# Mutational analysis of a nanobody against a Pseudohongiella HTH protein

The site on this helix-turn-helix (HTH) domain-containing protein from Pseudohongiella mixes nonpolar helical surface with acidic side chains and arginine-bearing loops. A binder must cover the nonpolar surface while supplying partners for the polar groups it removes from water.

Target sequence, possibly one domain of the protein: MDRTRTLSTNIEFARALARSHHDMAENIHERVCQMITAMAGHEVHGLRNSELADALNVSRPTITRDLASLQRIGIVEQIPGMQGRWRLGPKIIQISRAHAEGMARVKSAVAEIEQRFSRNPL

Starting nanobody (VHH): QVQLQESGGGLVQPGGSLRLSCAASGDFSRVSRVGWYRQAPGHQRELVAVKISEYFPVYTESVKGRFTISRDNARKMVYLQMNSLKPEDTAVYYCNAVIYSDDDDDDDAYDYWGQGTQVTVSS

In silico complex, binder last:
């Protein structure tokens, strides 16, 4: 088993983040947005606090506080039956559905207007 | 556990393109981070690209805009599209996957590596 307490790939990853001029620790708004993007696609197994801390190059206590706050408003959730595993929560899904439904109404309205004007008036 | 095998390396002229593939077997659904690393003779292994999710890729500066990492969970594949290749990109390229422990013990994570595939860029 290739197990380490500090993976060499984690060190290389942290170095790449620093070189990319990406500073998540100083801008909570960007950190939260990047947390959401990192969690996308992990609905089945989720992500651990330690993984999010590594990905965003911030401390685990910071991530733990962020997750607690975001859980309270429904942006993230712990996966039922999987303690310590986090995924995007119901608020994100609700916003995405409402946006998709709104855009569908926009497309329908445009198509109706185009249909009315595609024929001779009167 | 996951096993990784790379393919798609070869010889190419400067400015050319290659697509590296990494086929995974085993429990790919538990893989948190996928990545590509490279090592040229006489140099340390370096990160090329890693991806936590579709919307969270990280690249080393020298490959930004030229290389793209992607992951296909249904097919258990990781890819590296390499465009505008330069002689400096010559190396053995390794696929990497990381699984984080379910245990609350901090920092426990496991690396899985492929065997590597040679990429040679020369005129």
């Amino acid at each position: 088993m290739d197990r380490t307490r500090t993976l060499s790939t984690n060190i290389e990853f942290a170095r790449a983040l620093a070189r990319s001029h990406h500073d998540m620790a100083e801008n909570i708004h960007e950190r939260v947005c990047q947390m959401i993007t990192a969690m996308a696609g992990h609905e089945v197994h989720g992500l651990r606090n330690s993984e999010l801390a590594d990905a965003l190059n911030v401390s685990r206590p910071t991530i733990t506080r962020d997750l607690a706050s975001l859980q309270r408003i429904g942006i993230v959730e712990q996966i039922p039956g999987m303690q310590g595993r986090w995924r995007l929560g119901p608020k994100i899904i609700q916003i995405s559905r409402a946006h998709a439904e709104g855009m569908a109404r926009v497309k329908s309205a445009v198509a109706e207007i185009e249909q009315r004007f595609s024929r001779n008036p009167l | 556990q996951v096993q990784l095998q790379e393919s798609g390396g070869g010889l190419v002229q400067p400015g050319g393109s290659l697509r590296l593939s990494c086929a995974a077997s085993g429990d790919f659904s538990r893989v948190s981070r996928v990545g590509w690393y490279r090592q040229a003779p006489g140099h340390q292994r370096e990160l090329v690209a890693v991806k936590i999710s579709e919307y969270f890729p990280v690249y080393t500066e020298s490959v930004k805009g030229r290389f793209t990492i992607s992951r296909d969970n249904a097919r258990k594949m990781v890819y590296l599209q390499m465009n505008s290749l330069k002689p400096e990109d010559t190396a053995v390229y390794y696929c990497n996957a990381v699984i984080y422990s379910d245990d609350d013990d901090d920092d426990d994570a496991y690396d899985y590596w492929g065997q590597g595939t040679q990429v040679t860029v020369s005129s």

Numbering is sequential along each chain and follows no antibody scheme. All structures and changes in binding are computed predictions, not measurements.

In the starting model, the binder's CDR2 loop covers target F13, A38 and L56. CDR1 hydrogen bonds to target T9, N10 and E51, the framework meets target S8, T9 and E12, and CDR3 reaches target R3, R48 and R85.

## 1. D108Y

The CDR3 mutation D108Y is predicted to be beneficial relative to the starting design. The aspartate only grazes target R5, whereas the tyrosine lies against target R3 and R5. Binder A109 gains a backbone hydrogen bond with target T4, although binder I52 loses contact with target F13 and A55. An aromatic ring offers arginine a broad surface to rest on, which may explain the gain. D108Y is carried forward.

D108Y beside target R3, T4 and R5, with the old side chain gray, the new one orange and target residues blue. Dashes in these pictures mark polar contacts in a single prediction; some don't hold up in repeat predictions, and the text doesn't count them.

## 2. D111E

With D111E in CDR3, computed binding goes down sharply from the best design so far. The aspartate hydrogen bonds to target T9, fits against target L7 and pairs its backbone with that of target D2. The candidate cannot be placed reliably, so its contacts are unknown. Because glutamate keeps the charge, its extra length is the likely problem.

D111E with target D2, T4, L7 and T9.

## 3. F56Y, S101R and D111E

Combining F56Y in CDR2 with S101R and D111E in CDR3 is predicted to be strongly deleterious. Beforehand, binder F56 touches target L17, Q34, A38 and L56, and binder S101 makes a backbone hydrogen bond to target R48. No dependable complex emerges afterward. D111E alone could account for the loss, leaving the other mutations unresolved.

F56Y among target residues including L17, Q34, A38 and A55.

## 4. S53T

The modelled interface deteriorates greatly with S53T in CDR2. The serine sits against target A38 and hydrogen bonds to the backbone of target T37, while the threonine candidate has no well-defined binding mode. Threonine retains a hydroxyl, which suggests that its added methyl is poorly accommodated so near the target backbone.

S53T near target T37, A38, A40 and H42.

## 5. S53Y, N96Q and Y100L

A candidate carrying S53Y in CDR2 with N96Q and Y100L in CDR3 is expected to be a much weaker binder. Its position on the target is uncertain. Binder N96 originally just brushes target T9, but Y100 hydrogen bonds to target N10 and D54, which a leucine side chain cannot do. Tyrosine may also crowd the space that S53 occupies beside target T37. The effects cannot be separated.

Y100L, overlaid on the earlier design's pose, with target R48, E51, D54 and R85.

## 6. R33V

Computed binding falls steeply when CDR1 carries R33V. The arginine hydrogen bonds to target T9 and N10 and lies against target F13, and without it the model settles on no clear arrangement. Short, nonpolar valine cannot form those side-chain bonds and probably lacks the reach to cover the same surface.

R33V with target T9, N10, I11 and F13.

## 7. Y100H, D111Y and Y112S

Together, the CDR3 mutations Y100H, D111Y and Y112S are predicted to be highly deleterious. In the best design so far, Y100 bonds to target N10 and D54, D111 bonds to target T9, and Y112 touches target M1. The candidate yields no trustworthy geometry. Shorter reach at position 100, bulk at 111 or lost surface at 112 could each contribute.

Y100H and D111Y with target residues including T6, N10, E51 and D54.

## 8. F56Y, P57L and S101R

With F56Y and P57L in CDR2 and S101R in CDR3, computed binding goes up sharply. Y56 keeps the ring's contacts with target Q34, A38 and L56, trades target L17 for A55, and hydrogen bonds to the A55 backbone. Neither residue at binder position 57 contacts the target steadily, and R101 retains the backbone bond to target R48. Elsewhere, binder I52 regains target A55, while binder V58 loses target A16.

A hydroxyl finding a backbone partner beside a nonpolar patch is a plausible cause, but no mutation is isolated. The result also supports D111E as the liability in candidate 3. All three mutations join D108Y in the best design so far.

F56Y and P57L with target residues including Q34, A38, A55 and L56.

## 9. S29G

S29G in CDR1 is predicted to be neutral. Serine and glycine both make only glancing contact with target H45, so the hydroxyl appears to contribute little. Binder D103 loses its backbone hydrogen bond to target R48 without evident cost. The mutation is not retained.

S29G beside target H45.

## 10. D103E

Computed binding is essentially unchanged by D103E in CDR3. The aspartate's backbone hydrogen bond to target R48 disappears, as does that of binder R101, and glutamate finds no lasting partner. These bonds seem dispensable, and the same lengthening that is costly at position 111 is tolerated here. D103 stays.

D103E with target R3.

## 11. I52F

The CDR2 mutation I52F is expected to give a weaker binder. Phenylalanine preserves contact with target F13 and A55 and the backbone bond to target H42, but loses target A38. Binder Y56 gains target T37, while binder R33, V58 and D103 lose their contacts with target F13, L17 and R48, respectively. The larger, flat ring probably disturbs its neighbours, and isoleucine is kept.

- - -

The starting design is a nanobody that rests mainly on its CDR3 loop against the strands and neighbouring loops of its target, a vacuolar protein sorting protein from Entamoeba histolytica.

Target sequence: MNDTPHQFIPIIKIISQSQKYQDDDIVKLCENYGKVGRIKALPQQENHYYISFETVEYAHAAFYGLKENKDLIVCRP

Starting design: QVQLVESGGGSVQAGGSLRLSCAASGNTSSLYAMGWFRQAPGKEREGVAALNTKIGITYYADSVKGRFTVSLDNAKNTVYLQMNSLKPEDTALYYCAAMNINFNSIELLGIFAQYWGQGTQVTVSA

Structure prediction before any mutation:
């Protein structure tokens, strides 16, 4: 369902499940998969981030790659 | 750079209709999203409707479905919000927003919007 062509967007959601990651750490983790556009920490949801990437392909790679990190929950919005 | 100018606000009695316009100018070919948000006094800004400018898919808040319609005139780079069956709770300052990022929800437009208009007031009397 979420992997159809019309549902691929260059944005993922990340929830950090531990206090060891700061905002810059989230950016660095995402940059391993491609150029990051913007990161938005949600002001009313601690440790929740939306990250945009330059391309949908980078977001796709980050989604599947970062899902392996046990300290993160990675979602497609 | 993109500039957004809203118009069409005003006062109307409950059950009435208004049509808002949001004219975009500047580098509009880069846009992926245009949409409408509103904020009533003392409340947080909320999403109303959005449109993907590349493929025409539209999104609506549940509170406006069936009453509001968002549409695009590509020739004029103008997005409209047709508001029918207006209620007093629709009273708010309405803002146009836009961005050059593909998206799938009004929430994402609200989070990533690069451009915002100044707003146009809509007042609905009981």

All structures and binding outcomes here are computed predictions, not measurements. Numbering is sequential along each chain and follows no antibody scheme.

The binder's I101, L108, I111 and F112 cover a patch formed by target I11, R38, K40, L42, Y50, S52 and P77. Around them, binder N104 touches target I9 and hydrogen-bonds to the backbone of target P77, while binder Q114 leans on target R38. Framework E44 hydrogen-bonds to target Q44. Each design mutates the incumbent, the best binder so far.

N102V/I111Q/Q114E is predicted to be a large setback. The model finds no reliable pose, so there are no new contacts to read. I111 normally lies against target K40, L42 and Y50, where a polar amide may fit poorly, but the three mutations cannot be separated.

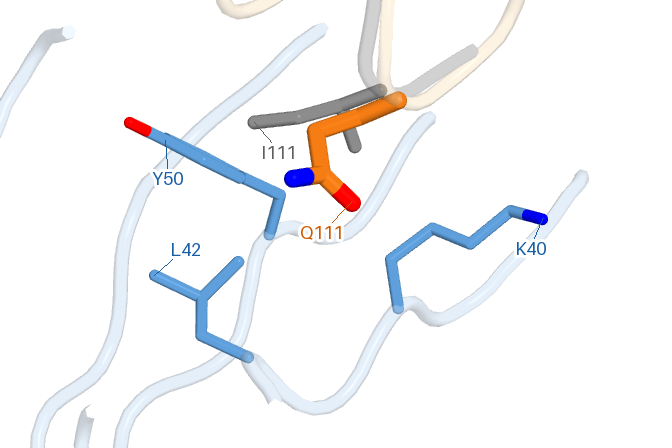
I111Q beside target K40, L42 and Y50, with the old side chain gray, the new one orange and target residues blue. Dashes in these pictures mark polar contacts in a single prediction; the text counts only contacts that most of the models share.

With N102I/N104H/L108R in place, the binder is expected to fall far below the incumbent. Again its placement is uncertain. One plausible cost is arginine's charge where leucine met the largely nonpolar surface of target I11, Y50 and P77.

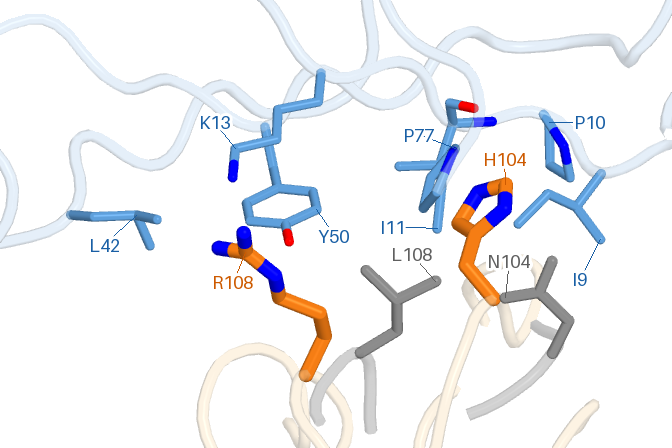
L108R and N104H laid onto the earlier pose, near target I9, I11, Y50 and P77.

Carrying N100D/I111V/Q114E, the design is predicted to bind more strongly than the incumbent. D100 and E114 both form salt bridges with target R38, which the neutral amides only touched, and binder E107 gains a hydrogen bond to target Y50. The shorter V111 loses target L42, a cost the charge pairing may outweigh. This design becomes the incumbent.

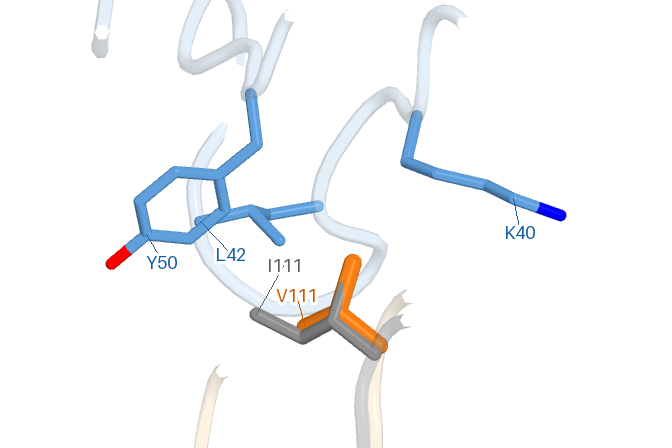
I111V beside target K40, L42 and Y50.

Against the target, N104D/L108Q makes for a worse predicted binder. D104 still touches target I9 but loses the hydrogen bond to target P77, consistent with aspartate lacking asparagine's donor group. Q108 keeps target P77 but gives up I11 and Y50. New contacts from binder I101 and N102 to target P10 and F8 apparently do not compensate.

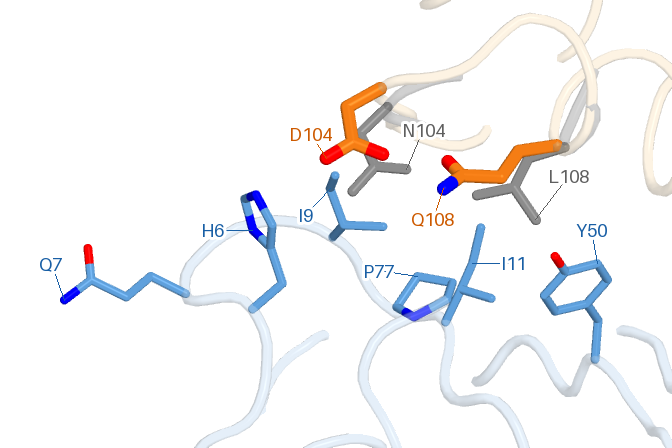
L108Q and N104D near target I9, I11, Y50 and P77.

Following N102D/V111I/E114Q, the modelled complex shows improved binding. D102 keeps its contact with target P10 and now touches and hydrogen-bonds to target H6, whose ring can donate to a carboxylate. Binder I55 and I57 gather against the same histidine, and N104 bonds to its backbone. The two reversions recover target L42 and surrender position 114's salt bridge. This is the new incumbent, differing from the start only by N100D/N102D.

- - -

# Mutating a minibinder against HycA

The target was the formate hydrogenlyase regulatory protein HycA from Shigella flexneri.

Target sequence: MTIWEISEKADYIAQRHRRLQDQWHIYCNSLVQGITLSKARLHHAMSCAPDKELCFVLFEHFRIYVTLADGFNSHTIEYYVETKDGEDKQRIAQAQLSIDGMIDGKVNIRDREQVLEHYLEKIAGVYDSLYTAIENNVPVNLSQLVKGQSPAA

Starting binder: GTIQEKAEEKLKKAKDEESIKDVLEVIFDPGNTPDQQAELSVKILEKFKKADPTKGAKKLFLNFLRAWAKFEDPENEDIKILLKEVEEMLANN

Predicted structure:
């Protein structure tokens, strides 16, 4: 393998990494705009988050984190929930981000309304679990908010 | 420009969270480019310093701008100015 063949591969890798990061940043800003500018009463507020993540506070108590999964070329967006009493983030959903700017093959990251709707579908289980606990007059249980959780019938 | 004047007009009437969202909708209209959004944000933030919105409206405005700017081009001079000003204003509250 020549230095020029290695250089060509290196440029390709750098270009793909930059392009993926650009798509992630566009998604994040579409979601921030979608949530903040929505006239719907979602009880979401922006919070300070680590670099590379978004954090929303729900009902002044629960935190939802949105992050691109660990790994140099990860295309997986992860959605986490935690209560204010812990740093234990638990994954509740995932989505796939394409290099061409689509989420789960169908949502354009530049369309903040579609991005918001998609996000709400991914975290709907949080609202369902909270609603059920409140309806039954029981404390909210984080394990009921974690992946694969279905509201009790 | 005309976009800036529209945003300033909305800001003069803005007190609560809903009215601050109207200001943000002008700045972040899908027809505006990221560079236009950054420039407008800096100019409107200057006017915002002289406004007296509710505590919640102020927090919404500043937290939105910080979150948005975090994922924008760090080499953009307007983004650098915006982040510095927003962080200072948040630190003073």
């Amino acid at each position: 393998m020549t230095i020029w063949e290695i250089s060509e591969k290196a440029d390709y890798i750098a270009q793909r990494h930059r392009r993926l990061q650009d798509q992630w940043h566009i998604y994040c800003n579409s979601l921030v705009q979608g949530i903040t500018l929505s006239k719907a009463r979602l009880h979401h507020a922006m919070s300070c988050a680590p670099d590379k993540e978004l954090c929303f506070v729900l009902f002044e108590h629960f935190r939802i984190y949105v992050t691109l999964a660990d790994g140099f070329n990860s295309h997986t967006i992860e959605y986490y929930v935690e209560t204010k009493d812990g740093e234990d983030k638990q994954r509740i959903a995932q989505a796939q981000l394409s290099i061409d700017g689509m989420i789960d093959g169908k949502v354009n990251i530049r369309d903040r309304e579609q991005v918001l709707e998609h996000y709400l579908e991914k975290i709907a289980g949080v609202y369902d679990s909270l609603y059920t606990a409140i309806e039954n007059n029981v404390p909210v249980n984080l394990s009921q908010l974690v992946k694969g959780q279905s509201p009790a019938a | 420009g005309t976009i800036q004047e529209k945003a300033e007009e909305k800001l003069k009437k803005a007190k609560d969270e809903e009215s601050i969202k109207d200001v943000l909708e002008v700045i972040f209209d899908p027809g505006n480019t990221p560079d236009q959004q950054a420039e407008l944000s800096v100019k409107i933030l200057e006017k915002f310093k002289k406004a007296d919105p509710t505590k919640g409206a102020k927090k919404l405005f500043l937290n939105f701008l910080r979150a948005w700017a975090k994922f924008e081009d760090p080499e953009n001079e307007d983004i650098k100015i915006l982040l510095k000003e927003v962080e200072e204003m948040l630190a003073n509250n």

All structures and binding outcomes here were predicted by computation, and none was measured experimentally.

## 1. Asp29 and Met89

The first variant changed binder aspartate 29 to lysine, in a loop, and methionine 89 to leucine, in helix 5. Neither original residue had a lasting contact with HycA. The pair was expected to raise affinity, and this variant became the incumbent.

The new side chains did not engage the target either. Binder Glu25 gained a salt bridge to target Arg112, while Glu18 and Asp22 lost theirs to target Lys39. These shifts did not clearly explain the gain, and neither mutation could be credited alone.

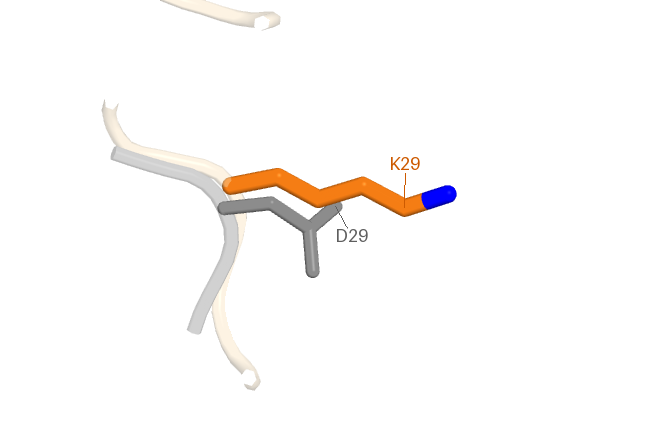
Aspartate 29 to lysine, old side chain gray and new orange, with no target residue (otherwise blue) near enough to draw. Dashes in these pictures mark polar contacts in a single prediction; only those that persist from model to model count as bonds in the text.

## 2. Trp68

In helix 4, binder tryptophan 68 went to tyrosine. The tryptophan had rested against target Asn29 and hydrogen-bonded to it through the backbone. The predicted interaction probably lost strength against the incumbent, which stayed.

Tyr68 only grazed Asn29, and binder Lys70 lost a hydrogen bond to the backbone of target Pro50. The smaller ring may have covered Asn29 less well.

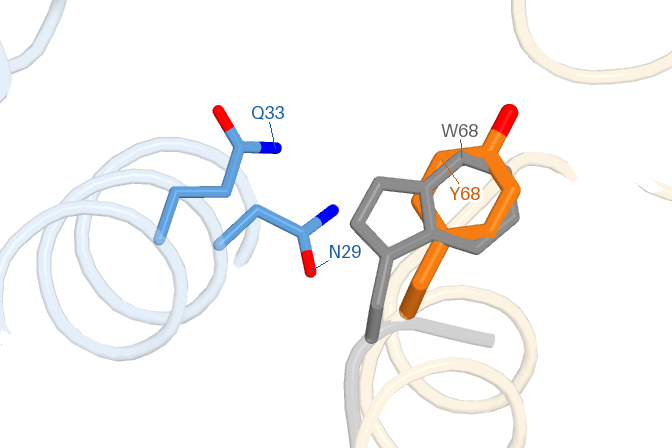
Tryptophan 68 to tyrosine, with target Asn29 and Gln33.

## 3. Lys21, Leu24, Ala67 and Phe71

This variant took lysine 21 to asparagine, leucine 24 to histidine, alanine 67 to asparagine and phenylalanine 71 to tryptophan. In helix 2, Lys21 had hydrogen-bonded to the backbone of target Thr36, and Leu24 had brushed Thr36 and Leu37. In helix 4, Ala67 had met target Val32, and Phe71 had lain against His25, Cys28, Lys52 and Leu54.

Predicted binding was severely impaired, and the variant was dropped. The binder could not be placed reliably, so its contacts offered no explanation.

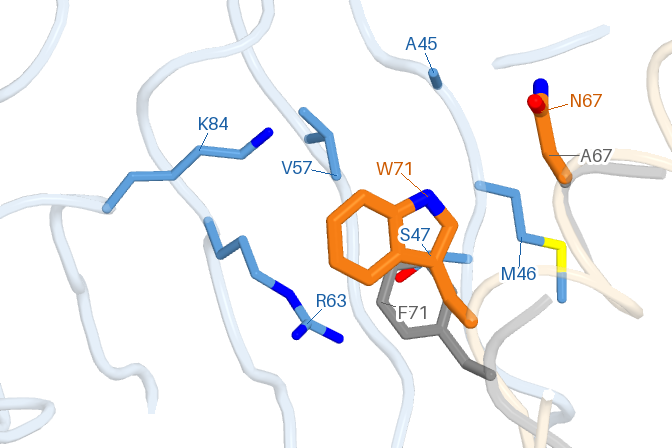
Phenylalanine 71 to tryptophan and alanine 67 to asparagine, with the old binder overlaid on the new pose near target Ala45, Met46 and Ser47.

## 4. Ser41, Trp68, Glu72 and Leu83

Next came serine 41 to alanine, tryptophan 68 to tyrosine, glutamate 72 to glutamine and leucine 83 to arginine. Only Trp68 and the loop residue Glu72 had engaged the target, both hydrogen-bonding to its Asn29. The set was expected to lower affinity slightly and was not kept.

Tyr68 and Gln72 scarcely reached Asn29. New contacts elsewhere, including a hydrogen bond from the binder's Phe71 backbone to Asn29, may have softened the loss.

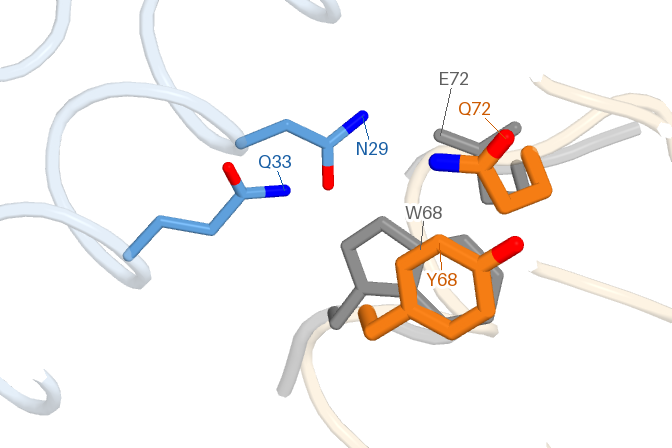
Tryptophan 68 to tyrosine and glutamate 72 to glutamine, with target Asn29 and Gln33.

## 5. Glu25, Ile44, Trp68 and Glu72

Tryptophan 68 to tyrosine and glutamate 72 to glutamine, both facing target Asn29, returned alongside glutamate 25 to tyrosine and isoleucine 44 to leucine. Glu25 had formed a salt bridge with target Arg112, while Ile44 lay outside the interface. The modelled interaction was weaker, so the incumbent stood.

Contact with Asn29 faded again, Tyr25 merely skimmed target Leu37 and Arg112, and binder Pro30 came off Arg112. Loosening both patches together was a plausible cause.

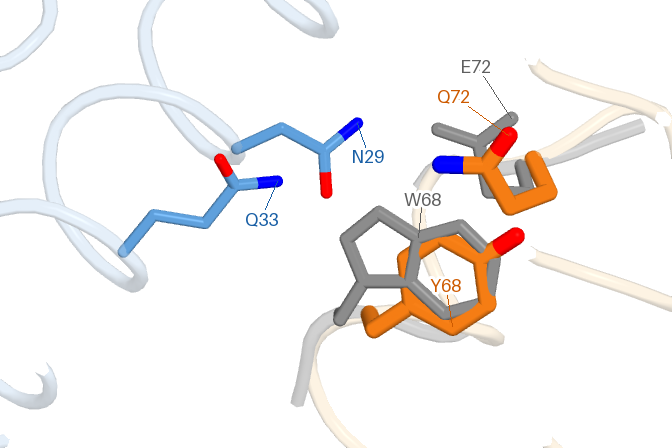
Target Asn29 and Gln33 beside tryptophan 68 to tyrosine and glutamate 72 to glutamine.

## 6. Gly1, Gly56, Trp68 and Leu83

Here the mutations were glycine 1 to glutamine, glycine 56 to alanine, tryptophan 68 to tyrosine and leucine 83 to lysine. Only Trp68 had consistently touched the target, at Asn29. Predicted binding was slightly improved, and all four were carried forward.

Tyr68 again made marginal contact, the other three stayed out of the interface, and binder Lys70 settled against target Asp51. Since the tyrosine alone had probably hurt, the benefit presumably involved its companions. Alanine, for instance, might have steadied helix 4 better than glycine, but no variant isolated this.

- - -

Required action → The response should hold exactly the lines starting at the line with "Here the mutations" and ending at the line with "Tyr68 again made", and no other line of the material above.

Answer box →
Here the mutations were glycine 1 to glutamine, glycine 56 to alanine, tryptophan 68 to tyrosine and leucine 83 to lysine. Only Trp68 had consistently touched the target, at Asn29. Predicted binding was slightly improved, and all four were carried forward.

Tyr68 again made marginal contact, the other three stayed out of the interface, and binder Lys70 settled against target Asp51. Since the tyrosine alone had probably hurt, the benefit presumably involved its companions. Alanine, for instance, might have steadied helix 4 better than glycine, but no variant isolated this.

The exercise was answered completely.